Background: Pneumocystis pneumonia (PCP) is a life-threatening fungal infection that can occur in kidney transplantation (KT) recipients. A growing number of KT recipients are receiving perioperative treatment with rituximab, which is associated with prolonged B-cell depletion and possible risk of PCP occurrence; however, the optimal prophylaxis duration according to rituximab treatment is yet unknown. We compared the occurrence of PCP and the duration of prophylaxis in KT recipients according to rituximab treatment.

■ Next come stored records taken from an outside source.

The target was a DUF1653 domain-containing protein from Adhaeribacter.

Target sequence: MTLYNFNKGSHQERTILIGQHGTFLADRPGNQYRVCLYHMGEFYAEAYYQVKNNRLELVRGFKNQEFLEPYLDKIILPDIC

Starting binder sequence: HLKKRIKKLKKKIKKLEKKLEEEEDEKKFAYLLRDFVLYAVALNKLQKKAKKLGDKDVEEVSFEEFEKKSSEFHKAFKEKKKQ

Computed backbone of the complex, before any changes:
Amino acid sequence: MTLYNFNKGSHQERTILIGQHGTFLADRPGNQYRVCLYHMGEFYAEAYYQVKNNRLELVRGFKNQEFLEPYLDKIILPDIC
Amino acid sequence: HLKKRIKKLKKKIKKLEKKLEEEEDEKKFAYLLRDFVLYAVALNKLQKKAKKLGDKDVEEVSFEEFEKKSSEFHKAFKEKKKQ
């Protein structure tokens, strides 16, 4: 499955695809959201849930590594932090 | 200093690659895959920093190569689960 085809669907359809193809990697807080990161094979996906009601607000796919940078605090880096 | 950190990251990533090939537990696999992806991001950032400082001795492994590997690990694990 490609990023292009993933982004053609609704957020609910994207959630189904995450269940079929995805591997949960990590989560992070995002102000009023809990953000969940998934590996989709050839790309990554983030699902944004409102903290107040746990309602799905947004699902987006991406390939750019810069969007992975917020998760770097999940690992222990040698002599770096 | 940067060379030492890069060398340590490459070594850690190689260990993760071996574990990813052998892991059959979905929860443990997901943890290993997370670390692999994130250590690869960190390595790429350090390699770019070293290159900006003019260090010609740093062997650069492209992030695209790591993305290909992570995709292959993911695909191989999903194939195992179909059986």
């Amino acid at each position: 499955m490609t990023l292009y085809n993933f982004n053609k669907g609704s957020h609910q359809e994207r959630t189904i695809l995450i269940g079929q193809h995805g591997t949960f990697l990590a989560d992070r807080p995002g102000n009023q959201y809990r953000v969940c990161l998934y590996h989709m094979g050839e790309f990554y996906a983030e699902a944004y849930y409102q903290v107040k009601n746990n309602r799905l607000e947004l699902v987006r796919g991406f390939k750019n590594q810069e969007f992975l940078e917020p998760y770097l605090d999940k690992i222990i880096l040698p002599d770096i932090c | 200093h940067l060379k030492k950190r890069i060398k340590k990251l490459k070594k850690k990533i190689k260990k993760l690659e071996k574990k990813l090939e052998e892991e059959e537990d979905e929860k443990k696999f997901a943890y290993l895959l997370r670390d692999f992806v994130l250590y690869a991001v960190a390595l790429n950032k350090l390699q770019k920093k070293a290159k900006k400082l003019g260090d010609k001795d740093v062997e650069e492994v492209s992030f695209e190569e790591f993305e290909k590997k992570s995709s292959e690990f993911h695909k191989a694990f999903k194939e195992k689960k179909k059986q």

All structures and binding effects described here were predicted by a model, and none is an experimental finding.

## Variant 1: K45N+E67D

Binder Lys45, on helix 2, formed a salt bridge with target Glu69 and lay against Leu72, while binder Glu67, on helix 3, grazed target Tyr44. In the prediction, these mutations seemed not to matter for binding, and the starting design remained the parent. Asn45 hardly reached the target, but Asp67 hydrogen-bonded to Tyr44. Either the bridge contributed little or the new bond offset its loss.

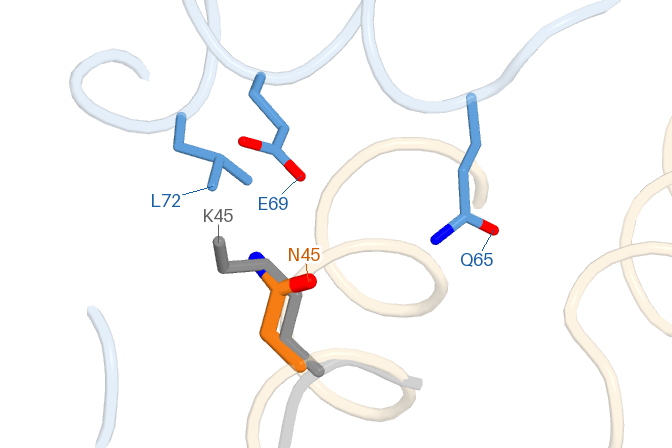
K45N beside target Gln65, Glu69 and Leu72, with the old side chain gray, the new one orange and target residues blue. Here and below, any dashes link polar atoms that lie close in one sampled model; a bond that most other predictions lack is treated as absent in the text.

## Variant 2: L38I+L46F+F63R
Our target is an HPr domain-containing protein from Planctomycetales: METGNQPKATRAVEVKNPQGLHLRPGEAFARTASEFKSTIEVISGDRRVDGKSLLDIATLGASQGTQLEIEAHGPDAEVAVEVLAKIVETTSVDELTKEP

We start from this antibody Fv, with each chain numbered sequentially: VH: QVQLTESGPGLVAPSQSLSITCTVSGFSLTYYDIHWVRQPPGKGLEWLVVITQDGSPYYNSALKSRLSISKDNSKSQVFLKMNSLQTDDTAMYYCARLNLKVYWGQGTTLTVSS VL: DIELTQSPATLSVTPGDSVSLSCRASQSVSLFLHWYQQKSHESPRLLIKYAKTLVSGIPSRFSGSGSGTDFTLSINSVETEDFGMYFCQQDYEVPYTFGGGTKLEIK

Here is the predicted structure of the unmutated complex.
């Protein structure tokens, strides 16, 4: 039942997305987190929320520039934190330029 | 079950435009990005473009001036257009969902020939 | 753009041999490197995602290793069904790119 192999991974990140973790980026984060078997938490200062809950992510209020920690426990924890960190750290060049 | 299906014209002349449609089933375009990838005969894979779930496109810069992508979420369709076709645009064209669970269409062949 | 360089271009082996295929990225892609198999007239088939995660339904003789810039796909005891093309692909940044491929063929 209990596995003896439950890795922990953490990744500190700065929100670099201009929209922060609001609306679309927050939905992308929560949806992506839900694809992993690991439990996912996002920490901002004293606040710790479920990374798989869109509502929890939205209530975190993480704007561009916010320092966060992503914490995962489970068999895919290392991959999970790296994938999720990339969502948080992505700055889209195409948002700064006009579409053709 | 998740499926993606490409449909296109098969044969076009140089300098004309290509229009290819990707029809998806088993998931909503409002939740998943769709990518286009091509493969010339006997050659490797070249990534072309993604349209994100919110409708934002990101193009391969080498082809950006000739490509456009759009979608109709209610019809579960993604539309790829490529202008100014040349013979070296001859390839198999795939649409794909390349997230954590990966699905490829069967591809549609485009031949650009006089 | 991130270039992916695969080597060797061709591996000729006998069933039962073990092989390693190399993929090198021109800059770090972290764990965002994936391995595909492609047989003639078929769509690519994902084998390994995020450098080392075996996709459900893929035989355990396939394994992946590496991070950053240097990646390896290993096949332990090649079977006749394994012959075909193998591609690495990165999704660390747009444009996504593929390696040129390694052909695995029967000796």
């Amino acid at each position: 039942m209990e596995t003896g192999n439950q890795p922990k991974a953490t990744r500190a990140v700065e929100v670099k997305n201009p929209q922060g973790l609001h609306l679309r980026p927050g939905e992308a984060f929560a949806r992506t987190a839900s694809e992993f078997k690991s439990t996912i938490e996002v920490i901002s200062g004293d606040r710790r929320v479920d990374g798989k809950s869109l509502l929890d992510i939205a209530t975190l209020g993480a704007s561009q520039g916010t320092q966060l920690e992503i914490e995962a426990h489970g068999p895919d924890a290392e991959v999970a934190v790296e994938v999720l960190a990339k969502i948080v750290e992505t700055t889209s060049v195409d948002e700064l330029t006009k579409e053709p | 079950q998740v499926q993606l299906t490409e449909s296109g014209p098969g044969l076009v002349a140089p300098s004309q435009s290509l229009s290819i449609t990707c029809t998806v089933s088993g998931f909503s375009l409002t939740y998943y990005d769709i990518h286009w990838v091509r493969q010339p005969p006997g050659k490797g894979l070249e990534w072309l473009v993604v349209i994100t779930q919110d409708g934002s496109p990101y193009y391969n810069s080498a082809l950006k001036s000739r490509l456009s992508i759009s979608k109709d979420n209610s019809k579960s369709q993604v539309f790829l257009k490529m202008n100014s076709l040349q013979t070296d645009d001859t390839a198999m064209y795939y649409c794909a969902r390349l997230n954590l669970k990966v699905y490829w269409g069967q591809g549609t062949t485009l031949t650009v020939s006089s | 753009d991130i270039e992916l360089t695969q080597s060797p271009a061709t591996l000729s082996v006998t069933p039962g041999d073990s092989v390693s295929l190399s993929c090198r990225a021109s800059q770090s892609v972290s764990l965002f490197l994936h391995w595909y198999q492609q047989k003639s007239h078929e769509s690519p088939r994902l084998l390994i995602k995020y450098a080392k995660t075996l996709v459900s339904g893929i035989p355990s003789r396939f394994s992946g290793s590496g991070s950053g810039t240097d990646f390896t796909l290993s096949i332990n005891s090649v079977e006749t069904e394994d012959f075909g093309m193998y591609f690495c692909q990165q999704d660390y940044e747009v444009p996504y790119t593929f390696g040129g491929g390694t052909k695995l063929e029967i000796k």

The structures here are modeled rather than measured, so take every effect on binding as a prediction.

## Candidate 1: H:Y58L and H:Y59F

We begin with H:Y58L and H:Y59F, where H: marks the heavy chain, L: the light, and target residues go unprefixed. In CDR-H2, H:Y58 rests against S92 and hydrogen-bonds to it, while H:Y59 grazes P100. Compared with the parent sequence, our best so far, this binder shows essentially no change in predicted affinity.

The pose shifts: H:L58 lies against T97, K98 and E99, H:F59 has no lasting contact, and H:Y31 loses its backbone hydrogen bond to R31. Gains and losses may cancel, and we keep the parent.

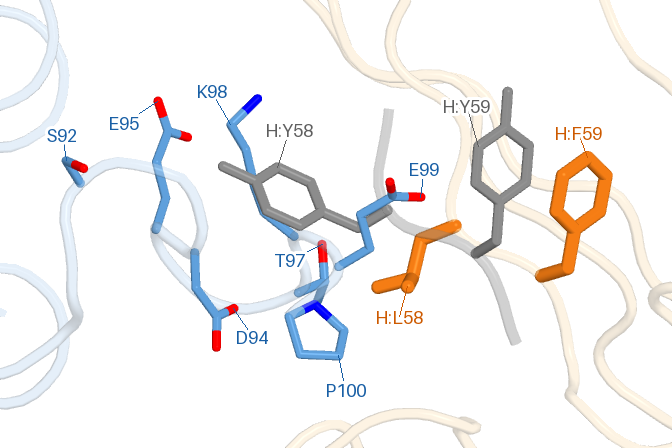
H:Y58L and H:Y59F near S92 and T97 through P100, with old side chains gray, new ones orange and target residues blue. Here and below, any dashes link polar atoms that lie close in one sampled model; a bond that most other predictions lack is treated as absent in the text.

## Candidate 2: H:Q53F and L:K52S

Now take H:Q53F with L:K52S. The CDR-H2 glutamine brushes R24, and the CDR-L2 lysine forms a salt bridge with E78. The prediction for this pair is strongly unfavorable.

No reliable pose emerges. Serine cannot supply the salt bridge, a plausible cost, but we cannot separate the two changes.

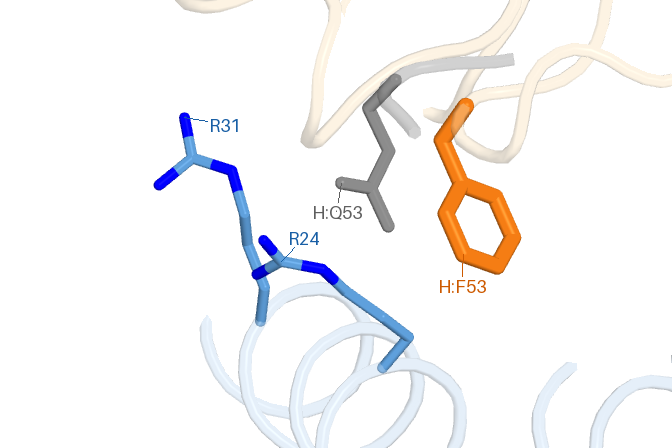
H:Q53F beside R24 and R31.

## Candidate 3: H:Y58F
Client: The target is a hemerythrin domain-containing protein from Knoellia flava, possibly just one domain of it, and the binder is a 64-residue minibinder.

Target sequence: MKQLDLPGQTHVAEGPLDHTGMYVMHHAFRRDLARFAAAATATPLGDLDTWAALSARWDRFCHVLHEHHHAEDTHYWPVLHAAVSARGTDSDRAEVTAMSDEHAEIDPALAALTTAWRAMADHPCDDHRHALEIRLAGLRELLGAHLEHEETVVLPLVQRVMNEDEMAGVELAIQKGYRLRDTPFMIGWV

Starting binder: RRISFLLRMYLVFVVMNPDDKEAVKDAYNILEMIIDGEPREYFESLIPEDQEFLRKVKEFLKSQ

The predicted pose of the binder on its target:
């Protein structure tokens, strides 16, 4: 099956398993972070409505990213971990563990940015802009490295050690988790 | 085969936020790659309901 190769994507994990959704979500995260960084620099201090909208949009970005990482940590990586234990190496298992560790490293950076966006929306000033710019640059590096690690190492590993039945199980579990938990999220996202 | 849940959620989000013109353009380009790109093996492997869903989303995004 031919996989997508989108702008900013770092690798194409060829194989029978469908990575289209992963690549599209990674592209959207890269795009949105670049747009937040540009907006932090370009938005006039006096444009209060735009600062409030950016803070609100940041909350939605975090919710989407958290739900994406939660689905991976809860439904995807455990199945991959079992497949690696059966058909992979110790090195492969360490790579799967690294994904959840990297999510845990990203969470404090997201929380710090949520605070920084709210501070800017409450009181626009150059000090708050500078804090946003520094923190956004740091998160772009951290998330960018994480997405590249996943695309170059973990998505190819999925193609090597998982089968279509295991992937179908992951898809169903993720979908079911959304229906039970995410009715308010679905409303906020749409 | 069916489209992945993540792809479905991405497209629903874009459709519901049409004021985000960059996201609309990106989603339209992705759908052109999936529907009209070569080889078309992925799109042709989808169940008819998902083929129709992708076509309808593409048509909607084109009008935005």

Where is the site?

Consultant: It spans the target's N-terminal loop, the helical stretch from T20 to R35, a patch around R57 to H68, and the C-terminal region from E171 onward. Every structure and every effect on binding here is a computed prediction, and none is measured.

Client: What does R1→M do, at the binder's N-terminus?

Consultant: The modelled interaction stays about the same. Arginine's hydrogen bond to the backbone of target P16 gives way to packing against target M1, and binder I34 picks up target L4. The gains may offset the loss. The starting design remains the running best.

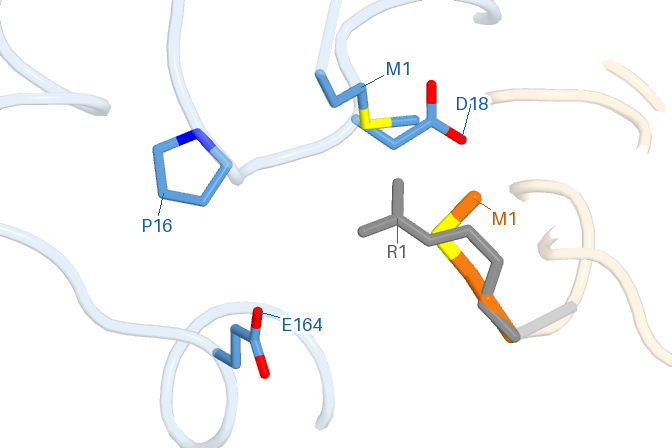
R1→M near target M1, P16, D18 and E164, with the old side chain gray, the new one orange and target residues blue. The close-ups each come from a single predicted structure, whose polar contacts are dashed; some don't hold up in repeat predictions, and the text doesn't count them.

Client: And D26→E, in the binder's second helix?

Methods: We retrospectively analyzed 2110 patients who underwent KT between January 2009 and December 2016, who were divided into non-Rituximab group (n = 1588, 75.3%) and rituximab group (n = 522, 24.7%).

Results: In the rituximab group, the estimated number needed to treat (NNT) for prophylaxis prolongation from 6 to 12 months was 29.0 with a relative risk reduction of 90.0%. In the non-rituximab group, the estimated NNT value was 133.3 and the relative risk reduction was 66.4%. Rituximab treatment (hazard ratio (HR) = 3.09; P <  0.01) and acute rejection (HR = 2.19; P = 0.03) were significant risk factors for PCP in multivariate analysis.

Conclusions: Our results suggest that maintaining PCP prophylaxis for 12 months may be beneficial in KT recipients treated with rituximab for desensitization or acute rejection treatment.